American television actress (born 1955)

Yvonne Hudson (born July 9, 1955) is an American television actress and comedian who is best known for being the first Woman of colour (WOC) to be credited as a cast member on Saturday Night Live. She has been described as a "versatile performer" who was "a pioneer in the show's history".

== Career ==
Hudson initially became involved with SNL as a front desk receptionist. She appeared in 14 episodes from season 3 to 5 but was not credited for her work. She first appeared in season 3 in February 18 1978 with a non-speaking role as part of a sketch titled U.S. Customs. A notable speaking role of hers was in the Bad Clams sketch from season 5 in 1979. In this sketch, Hudson and Garrett Morris play talk show hosts who feed expired seafood to Lucille Ball (played by Gilda Radner). In the 1980 season 5 finale, Hudson plays herself and says, "Hi, I’m Yvonne Hudson, and this is my Love Jones!"
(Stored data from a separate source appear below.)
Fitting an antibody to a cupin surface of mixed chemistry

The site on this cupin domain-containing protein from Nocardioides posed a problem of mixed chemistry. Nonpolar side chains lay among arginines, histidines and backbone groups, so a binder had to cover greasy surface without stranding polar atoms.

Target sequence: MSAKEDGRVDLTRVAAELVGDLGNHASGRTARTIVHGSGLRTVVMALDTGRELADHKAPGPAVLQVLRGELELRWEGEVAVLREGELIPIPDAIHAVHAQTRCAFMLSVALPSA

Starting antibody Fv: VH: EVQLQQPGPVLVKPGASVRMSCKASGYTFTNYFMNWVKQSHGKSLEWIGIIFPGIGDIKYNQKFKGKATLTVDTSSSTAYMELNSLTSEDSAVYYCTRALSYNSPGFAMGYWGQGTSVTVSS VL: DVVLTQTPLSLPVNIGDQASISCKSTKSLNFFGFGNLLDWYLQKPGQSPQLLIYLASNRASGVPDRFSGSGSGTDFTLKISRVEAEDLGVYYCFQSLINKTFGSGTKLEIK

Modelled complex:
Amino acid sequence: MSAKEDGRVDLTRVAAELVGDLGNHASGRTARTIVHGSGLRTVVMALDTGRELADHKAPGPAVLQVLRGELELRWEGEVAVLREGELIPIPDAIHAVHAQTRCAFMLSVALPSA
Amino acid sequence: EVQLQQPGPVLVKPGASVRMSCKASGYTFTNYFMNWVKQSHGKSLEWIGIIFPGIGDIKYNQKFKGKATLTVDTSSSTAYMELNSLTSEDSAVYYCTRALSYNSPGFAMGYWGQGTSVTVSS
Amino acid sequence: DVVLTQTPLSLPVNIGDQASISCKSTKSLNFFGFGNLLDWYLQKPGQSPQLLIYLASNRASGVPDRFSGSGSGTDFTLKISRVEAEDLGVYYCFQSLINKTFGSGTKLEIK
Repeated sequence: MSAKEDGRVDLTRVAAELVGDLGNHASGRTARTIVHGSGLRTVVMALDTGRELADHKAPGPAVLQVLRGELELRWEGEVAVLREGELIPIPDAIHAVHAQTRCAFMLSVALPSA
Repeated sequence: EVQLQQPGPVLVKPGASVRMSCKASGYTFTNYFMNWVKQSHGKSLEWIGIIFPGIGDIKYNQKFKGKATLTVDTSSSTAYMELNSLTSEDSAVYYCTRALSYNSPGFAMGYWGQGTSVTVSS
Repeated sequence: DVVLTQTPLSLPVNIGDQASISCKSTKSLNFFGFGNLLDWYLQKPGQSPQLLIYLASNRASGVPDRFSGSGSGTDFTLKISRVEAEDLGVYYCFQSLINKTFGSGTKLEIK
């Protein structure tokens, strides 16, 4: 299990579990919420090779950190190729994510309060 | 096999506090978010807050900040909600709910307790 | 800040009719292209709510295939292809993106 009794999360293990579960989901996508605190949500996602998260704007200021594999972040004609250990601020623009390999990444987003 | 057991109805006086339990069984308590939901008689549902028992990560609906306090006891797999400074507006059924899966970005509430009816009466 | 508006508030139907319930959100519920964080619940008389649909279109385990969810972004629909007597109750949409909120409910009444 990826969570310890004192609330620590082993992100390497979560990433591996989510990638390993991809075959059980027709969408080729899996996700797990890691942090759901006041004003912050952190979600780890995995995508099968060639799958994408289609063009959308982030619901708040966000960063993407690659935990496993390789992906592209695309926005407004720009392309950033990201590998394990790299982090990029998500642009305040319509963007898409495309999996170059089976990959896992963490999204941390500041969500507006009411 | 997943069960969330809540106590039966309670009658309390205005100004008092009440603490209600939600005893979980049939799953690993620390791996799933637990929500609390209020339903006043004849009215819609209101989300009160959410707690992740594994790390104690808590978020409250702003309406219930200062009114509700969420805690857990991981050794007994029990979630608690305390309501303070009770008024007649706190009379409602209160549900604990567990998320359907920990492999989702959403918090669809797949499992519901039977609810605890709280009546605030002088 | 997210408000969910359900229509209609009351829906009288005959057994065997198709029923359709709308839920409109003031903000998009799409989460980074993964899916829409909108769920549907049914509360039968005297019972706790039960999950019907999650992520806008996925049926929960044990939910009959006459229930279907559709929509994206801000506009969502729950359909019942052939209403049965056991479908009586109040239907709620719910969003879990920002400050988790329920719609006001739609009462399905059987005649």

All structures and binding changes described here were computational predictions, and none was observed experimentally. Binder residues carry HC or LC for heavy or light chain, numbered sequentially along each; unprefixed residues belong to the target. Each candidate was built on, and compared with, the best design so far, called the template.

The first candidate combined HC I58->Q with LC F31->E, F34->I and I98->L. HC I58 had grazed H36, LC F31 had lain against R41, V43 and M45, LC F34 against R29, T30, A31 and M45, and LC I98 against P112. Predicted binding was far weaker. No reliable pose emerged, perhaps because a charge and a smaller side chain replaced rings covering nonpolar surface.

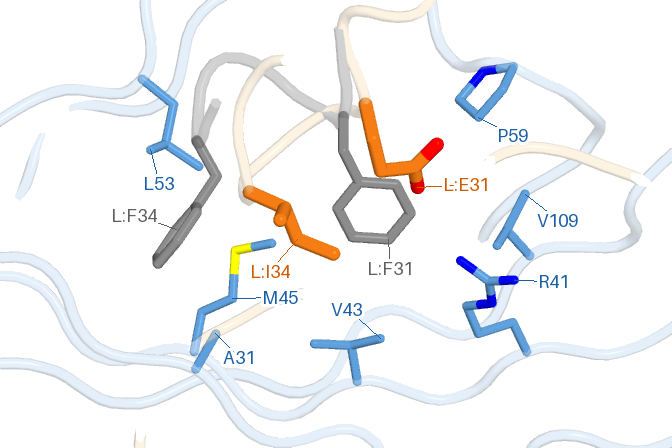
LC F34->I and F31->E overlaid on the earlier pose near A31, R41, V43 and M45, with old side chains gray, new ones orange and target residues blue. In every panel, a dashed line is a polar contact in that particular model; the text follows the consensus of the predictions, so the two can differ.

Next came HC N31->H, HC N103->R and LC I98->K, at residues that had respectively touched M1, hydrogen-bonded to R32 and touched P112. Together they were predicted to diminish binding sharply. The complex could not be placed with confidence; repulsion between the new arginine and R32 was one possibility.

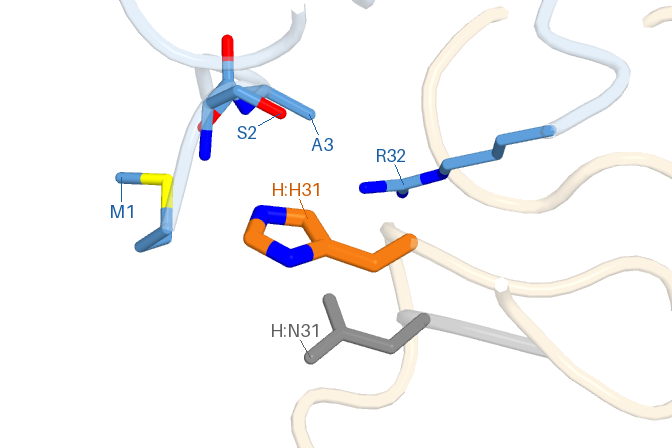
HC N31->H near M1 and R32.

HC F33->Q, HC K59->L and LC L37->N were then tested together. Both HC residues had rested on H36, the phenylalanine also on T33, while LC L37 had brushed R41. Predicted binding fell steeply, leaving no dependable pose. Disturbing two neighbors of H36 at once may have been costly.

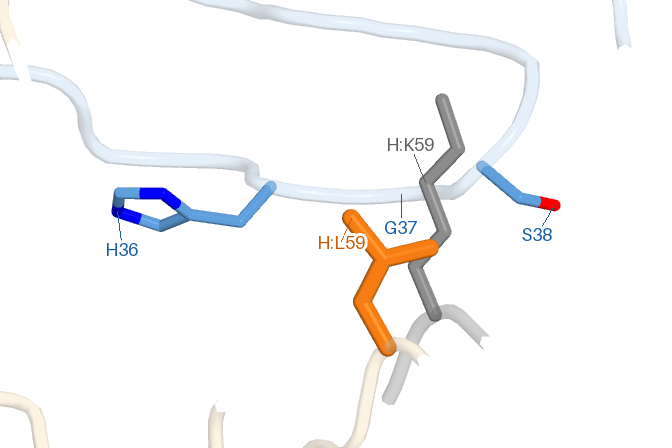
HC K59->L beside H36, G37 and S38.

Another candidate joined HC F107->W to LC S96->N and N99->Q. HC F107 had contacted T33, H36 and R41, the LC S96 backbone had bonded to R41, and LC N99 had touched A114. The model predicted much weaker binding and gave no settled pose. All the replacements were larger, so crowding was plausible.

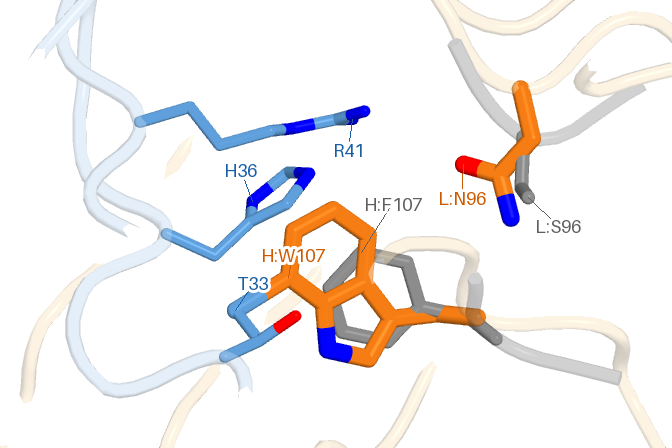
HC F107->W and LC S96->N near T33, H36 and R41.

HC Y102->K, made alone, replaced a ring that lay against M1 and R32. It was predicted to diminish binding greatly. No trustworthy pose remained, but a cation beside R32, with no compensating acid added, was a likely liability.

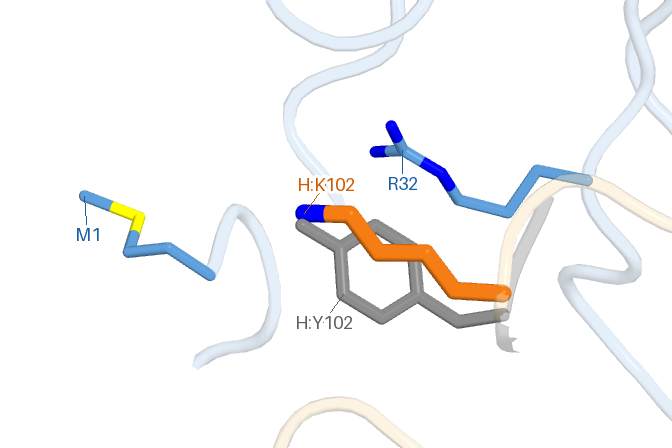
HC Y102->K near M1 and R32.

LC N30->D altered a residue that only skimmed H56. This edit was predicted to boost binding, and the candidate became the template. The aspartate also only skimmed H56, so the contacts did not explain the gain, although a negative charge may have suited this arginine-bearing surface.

The replacement of producer Lorne Michaels with Jean Doumanian led to cast member changes. Hudson was finally credited as a featured player in the show's 1980–1981 season 6. This recognition officially made her the first Black female cast member in the show's history. Hudson was one of three new feature players alongside Matthew Laurance and Eddie Murphy (the only one later promoted to repertory cast member). One significant performance of Hudson's includes her role as an angry neighbour who confronts Eddie Murphy about his loud music.

Hudson's last uncredited appearance was in 1984. Her departure meant the African-American female role needed to be filled. Danitra Vance was cast in 1985 for the show's 1985-1986 season 11. Vance was the first WOC to become a repertory cast member on SNL. As of 2025, only eight out of 172 cast members have been Black women.
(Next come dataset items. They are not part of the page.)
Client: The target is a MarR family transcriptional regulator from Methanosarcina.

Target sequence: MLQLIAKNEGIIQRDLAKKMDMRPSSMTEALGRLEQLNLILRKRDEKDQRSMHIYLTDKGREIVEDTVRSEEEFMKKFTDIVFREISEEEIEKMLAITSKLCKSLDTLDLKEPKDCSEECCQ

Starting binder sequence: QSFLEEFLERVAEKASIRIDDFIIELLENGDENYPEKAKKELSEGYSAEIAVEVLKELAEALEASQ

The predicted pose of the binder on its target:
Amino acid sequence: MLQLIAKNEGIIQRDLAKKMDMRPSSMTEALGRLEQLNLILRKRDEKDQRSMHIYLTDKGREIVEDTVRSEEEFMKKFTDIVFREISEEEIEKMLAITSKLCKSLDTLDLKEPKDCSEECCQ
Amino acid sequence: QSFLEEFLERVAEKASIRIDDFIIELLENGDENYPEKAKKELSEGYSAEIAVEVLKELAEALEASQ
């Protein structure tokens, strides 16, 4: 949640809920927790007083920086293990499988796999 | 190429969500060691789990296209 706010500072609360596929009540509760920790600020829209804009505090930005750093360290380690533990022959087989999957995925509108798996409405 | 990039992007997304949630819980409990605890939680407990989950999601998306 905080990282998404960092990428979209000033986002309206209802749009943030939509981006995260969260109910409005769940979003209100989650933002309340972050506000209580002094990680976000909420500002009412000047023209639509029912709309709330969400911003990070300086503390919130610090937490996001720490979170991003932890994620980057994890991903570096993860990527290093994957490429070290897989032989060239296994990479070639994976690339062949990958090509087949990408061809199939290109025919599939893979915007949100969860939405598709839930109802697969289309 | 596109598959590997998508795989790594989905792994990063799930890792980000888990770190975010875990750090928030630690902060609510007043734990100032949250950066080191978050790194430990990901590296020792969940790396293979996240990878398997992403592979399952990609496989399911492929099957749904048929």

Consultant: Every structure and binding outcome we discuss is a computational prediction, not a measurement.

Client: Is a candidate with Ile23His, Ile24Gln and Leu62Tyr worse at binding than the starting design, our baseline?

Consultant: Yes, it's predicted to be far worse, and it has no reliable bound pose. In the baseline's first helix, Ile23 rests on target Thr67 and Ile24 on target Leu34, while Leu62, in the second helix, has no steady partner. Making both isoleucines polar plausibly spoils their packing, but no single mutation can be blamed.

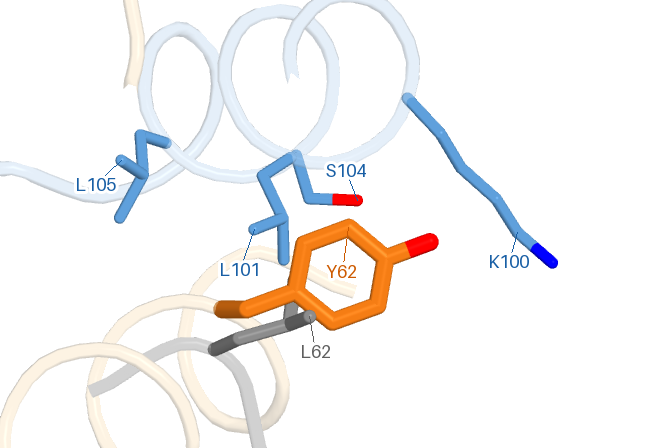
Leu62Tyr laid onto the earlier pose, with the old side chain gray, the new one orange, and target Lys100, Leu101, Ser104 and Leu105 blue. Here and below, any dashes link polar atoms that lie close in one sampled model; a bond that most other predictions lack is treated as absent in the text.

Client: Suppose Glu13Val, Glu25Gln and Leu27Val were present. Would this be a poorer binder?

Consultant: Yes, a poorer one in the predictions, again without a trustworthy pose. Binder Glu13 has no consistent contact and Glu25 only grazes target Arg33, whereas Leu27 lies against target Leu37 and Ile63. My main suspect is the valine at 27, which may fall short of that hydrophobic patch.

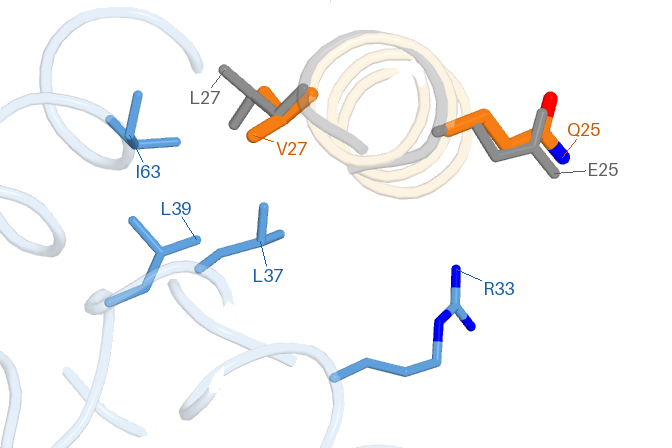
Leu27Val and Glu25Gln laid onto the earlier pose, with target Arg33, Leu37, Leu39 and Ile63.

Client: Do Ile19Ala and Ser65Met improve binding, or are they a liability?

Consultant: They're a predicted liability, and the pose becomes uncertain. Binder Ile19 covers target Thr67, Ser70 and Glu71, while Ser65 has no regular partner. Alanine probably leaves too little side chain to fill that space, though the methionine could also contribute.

Hudson and Vance were the first Black women to become SNL feature and repertory members respectively. But neither were offered an employment contract. In 1991, Ellen Cleghorne became the first WOC SNL cast member to be offered a contract. In a 2018 interview Cleghorne shared, "[...] they didn’t used to give black people contracts on SNL. That was cold-blooded. They didn’t even give them credit. The credits roll, your name’s not even on there. That was a joke because that’s how you got residuals.”

It is believed that Hudson was fired along with most of the cast at the end of the troubled 1980-1981 season. But Hudson continued to appear in seasons 7 to 9. Her roles were often limited and consistently uncredited. Hudson appeared in 32 episodes from seasons 3 to 10. A later instance is her involvement in season 7 with The Little Richard Simmons Show sketch where Eddie Murphy plays a character combining Little Richard and Richard Simmons as he leads four women through a musical exercise routine.

Hudson later worked as a production assistant for the 1985 TV special, Motown Returns to the Apollo. She has not acted in television roles since her last uncredited appearance on SNL in 1984. Cleghorne has said of Hudson that just, "because we don’t know where she is doesn’t mean she’s not out there doing what she needs to do.”